Powerpoint
Got sick of Powerpoint. Yes. Another YES.

I thought I had escaped from it, saving my sanity with Apple's amazing
Keynote (part of its iWork suite, one of the original reasons I bought my first PowerBook). However, reality told me I haven't and probably can't.

Recently I have to attend lots of student seminar (not my own lab's seminar, almost everyone uses Keynote and blackboard here). Most of them with poorly made Powerpoint presentation. Oops, sorry, mostly there aren't presentation either. Most of them are slide-reading driods.

I took a hard look at Powerpoint 2007 beta, from a Human-Computer Interaction and Usability point of view. I looked hard at the interface and how it dictates a user's workflow, and I found out something that shocked me.

In Keynote, here is the main interface (I turned on Text option, normally I use Icon-only here):

keynote

Things are pretty obvious. As someone who often give presentation & lecture, here are things I do the most: Add more slides, and Present it. I generally, from time to time, has to rearrange the view, change the theme for a certain slide, and use different master slide layout.

I looked at Powerpoint 2007, here's terror:


powerpoint1

What? Well, no wonder. Most students I saw in the seminar made their slides by pasting text from somewhere, most notably Word Documents and Web Sites. And where is the Present mode button?

I searched for it, and it is located near the bottom right of the screen. A tiny button, obscurity compared to the Paste panel:


powerpoint2

Well, no wonder. Student are NOT giving presentation. Not only students but lots of lecturers also teach by slide-reading and bullet-mumbling.
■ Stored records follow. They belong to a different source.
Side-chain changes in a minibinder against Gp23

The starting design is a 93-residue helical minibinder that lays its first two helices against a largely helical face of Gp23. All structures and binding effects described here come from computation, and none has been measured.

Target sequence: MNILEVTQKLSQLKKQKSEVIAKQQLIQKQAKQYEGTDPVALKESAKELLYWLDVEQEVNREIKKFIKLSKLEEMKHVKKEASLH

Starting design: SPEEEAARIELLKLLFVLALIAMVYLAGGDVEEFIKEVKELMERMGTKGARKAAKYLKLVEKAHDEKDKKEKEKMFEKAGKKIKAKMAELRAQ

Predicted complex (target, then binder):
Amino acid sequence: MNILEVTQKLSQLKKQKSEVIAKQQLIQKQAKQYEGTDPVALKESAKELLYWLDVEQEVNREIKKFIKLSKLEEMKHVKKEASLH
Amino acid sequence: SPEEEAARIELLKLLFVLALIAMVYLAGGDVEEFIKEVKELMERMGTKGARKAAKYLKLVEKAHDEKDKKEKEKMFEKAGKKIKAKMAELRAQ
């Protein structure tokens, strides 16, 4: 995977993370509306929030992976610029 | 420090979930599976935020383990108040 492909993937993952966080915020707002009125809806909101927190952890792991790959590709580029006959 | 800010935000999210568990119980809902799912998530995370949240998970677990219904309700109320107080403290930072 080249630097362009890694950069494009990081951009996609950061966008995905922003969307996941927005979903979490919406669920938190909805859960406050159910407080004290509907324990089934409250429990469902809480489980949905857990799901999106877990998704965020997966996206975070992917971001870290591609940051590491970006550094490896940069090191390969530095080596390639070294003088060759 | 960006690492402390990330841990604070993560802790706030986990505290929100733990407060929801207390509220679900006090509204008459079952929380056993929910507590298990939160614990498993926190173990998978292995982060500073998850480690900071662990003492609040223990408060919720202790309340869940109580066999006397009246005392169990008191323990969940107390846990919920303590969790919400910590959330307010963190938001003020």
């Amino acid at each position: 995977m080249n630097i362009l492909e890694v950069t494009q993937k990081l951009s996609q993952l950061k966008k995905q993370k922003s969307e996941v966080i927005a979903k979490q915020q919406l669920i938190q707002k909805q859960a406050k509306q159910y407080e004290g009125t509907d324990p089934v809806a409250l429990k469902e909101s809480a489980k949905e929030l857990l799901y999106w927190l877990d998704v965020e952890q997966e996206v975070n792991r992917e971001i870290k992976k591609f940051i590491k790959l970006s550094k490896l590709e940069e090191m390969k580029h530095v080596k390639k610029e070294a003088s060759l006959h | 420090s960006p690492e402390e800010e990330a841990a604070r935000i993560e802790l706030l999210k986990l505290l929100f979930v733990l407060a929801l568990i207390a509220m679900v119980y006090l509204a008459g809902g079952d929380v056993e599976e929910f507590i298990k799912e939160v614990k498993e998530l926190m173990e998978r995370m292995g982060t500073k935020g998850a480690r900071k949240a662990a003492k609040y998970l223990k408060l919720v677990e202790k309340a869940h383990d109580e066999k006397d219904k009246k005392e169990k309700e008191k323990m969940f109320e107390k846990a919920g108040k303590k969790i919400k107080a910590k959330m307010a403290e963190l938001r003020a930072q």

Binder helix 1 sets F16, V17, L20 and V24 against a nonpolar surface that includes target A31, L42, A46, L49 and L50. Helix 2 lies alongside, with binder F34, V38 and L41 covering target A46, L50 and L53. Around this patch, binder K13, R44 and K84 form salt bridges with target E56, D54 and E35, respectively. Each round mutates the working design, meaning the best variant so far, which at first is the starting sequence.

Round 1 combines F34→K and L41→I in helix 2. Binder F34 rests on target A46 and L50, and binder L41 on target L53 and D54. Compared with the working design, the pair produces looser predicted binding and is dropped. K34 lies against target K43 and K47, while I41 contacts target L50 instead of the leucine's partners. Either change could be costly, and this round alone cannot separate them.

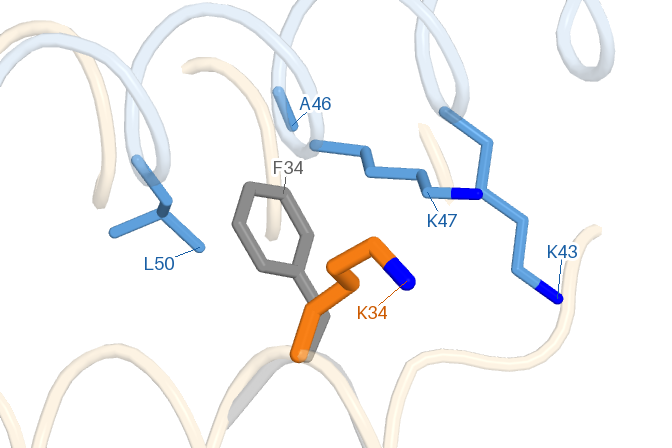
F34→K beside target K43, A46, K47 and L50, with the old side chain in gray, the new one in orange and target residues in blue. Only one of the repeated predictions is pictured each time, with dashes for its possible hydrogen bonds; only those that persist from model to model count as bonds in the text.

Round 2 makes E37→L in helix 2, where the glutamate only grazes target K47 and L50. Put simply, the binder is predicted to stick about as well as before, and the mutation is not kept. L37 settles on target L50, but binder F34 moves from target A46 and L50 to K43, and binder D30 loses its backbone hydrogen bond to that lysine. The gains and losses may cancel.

Presentation is not important from Powerpoint perspective.

Powerpoint not only accounted for destroying one's ability to give present creatively, it also destroy imagination. No longer would one have to think creative and build the world up from a black backboard, no longer things will be visual. Everything is bulleted, listed, and worded. This encourages rote-memorization more than anything else.

So, if I have a chance to single out a worse source of disaster for this generation's level of education, creativity in work, and imagination, I'd single out Powerpoint without any hesitation.

[
Note to self: maybe you are just sick of seeing too much poorly-made presentations, too many slide-reading students (who probably seeing too many lecturers doing that), too many bullets.